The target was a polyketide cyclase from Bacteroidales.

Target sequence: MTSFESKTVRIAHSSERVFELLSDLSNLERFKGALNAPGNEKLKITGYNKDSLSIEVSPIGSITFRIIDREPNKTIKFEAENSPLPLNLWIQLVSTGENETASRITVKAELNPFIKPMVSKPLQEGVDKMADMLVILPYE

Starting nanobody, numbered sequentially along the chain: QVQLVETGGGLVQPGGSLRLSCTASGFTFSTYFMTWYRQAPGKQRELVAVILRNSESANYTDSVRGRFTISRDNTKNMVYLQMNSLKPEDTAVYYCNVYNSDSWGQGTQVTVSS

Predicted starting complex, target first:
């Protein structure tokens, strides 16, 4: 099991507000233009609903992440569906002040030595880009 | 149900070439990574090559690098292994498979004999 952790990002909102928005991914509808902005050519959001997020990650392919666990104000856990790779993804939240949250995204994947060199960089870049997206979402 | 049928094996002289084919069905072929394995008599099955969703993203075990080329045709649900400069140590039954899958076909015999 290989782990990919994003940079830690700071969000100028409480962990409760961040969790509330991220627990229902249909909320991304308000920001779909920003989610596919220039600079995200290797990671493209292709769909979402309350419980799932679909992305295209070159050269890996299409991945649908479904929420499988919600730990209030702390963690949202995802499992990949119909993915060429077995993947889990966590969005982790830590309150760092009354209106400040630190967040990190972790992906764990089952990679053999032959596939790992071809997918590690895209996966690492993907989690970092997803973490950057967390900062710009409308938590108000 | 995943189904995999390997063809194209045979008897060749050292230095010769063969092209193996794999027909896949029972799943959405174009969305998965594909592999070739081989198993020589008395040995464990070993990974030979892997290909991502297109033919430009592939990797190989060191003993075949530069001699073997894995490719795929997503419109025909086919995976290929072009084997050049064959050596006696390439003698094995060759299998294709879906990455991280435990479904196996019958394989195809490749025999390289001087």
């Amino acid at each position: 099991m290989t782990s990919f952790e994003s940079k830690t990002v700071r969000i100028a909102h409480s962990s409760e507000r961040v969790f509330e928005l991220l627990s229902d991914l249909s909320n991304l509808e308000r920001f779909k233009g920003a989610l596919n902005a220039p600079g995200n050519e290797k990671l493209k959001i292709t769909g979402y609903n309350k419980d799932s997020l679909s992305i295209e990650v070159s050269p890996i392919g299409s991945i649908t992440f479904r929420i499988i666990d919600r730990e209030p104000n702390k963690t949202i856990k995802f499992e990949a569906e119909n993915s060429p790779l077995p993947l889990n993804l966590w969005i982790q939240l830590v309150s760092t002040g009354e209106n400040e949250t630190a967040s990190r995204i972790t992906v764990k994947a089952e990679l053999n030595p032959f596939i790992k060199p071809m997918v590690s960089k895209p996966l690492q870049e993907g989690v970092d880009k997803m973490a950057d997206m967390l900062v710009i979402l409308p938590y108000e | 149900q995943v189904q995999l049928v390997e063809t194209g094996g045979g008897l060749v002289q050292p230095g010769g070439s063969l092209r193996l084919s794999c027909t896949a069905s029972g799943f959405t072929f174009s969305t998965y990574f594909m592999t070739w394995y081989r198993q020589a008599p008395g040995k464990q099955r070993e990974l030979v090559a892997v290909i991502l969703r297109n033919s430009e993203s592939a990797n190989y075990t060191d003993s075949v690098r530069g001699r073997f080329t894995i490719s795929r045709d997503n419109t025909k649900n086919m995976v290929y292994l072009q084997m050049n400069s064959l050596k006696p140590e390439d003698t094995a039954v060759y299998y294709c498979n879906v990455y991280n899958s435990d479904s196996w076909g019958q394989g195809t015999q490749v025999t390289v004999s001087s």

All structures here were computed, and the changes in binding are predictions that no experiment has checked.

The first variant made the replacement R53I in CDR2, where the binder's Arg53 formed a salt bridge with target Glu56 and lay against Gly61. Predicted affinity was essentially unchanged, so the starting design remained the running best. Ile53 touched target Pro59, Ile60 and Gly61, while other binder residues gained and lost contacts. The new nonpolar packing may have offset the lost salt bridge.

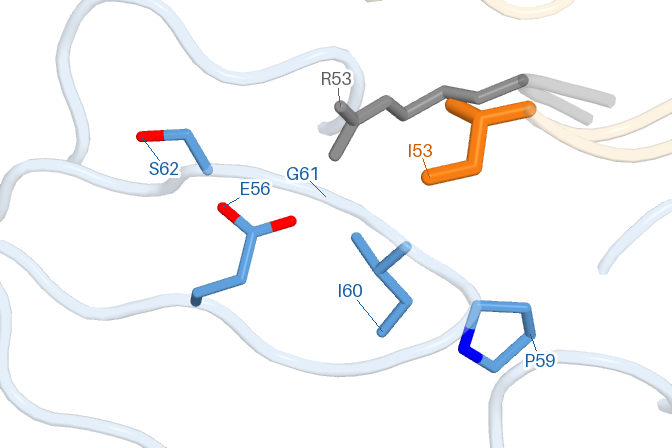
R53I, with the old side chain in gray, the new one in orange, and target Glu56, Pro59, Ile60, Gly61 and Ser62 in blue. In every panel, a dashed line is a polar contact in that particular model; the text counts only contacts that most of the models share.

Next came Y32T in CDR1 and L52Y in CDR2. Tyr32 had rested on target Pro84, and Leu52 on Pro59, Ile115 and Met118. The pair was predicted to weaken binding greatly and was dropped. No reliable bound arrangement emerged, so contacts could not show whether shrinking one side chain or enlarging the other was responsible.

Work instruction -> Retype, exactly and in full, the listing from its first line to the one holding "Predicted starting complex, target", both included.

Answer ->
The target was a polyketide cyclase from Bacteroidales.

Target sequence: MTSFESKTVRIAHSSERVFELLSDLSNLERFKGALNAPGNEKLKITGYNKDSLSIEVSPIGSITFRIIDREPNKTIKFEAENSPLPLNLWIQLVSTGENETASRITVKAELNPFIKPMVSKPLQEGVDKMADMLVILPYE

Starting nanobody, numbered sequentially along the chain: QVQLVETGGGLVQPGGSLRLSCTASGFTFSTYFMTWYRQAPGKQRELVAVILRNSESANYTDSVRGRFTISRDNTKNMVYLQMNSLKPEDTAVYYCNVYNSDSWGQGTQVTVSS

Predicted starting complex, target first:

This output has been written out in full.